En la dimensión temporal, explicó Daniel, el libro funde pasado, presente y futuro, mediante símbolos que tienen que ver con lo telúrico, con la naturaleza: el árbol, la sombra, la tierra. Desde el punto de vista espacial, va desde la casa a lo exterior, a lo transfronterizo. Funde también las voces de los vivos y de los muertos. Ya no hay remembranza, sino que los muertos hablan por sí mismos, dialogan con la poeta. El pasado, el de los abuelos, se funde con el futuro de los hijos. Y la memoria personal, la del espacio íntimo, se entrelaza con la memoria colectiva.
Uno de los símbolos centrales del libro es el árbol. Para Sara Herrera, el árbol es la columna vertebral del libro. “El árbol empieza en el pasado y termina en el futuro, los hijos.” El árbol y el mapa, dice Sara, son los dos ejes que vertebran el poemario, lo íntimo y lo social. El libro es como un embudo, empieza desde fuera y se vuelve hacia dentro. El poemario empieza hablando de un lugar lejano, un pueblo de Francia, donde ocurren sucesos colectivos, pero luego se va volviendo hacia dentro. Por eso es tan importante la memoria, explicó la escritora, una memoria que, aunque arranca de lo individual, se nutre de temas comunes, que nos pertenecen a todos. El árbol nos lleva a la genealogía, donde lo íntimo y lo social confluyen. Las voces de los antepasados, los muertos, sirven para ver las raíces del árbol. Y los frutos son los hijos, el futuro. El árbol es el cobijo, junto con el mapa, la esencia del libro.

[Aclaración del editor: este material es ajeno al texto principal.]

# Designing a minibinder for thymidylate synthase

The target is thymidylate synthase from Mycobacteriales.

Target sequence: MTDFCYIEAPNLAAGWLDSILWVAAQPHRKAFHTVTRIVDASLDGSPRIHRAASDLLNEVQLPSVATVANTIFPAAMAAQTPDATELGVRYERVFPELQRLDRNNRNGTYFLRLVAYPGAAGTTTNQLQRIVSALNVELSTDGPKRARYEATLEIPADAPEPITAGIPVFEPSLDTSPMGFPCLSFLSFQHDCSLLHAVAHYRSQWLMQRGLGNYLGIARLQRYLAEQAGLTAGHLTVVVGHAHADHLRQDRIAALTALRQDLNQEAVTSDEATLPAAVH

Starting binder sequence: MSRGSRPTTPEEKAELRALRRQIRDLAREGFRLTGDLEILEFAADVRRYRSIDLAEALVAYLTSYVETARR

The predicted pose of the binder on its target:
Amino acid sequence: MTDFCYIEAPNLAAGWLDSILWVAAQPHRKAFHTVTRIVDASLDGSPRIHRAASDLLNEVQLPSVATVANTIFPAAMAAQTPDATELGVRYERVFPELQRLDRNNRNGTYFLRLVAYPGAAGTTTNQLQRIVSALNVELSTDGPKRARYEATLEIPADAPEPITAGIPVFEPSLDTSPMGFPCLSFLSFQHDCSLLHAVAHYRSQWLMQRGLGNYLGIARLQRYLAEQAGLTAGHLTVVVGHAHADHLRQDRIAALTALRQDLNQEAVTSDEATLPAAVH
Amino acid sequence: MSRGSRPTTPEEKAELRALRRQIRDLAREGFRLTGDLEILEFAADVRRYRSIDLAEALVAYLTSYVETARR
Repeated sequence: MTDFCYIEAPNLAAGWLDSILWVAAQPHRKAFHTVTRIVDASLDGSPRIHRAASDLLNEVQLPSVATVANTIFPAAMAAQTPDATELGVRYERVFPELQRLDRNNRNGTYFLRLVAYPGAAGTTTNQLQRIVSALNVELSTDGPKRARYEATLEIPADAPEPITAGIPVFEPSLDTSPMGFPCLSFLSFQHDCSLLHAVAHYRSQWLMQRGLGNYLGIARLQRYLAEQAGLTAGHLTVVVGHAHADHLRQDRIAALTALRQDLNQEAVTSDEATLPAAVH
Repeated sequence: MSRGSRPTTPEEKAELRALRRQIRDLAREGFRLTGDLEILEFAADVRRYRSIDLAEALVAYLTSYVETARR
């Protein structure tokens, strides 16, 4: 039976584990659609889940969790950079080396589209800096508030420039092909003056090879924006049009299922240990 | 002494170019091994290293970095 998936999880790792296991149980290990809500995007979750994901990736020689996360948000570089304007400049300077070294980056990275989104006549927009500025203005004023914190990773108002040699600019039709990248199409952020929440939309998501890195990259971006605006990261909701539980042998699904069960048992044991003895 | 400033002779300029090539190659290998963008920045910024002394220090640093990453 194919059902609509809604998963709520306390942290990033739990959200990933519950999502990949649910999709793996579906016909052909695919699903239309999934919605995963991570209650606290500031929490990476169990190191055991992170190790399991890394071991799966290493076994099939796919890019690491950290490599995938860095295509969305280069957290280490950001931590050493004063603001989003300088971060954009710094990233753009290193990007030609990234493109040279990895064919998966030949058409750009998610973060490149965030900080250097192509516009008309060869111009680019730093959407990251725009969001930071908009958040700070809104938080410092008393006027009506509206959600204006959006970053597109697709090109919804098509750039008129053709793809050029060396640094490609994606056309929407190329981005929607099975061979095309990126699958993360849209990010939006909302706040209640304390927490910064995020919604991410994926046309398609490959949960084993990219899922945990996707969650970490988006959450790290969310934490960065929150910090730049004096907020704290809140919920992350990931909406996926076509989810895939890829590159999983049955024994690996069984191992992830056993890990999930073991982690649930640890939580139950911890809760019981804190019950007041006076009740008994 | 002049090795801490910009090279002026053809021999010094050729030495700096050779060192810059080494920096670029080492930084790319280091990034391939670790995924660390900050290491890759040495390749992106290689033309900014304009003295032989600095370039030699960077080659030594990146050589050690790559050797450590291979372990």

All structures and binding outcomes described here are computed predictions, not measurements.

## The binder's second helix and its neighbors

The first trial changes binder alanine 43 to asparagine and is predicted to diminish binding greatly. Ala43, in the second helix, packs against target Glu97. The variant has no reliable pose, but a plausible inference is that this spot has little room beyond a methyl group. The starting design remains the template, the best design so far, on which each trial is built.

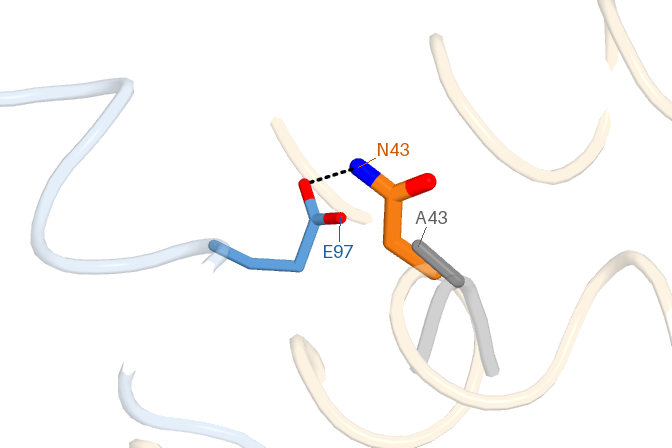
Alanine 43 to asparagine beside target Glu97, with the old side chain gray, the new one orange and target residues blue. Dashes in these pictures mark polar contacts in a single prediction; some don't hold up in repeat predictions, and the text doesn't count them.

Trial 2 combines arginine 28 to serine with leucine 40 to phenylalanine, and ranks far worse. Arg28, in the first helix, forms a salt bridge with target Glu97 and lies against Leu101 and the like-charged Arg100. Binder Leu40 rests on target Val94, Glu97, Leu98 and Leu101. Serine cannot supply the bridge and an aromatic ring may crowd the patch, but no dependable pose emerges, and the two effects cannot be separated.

“La imagen del mapa sirve, más que para la orientación, para la ubicación”, aclaró Sara Herrera. Aunque ha vivido en muchas ciudades, la infancia, Jerez, siempre será la casa. Viajar, vivir fuera, genera la sensación de desarraigo. Pero al final “todas las ciudades van formando parte de la vida de una”. Ir de un lado a otro es “muy enriquecedor, pero también te produce la sensación de desarraigo, de sentirte un poco perdida siempre”. Y es algo que se manifiesta en la lengua. Da la sensación de que el nuevo idioma “mata” la lengua materna. Sara Herrera reconoció que la vida le obliga a aprender palabras en francés que no supo nunca en español. Es una gimnasia comunicativa. “La escritura es el único espacio en el que, estés en el país que estés, siempre va a ser un refugio, una casa”.
Hasta ahora, los antepasados aparecían en sus libros como parte de un relato, el de la escritora. En este poemario, Sara quiere que estén presentes, con su voz, sin intermediarios. Cuando empezó a escribir el libro, no sabía hacia dónde iba. Sara no maneja un esquema previo en su poesía. Entonces murió su abuela, y no pudo desplazarse para despedirse. “El duelo y la sensación de impotencia influyeron en la escritura.” Su abuela se refugió en los olivos ante el temor que le provocaban las bombas en la guerra en un pueblo de Granada… “Ese fue el episodio vital que desencadenó el proyecto del libro.” Para Sara, ese testimonio era importante, tanto para la biografía individual como para la memoria colectiva. Había que dar voz a una generación que se está marchando, para que los que vienen después, los hijos y nietos, no pierdan ese relato sobre la memoria, común e individual.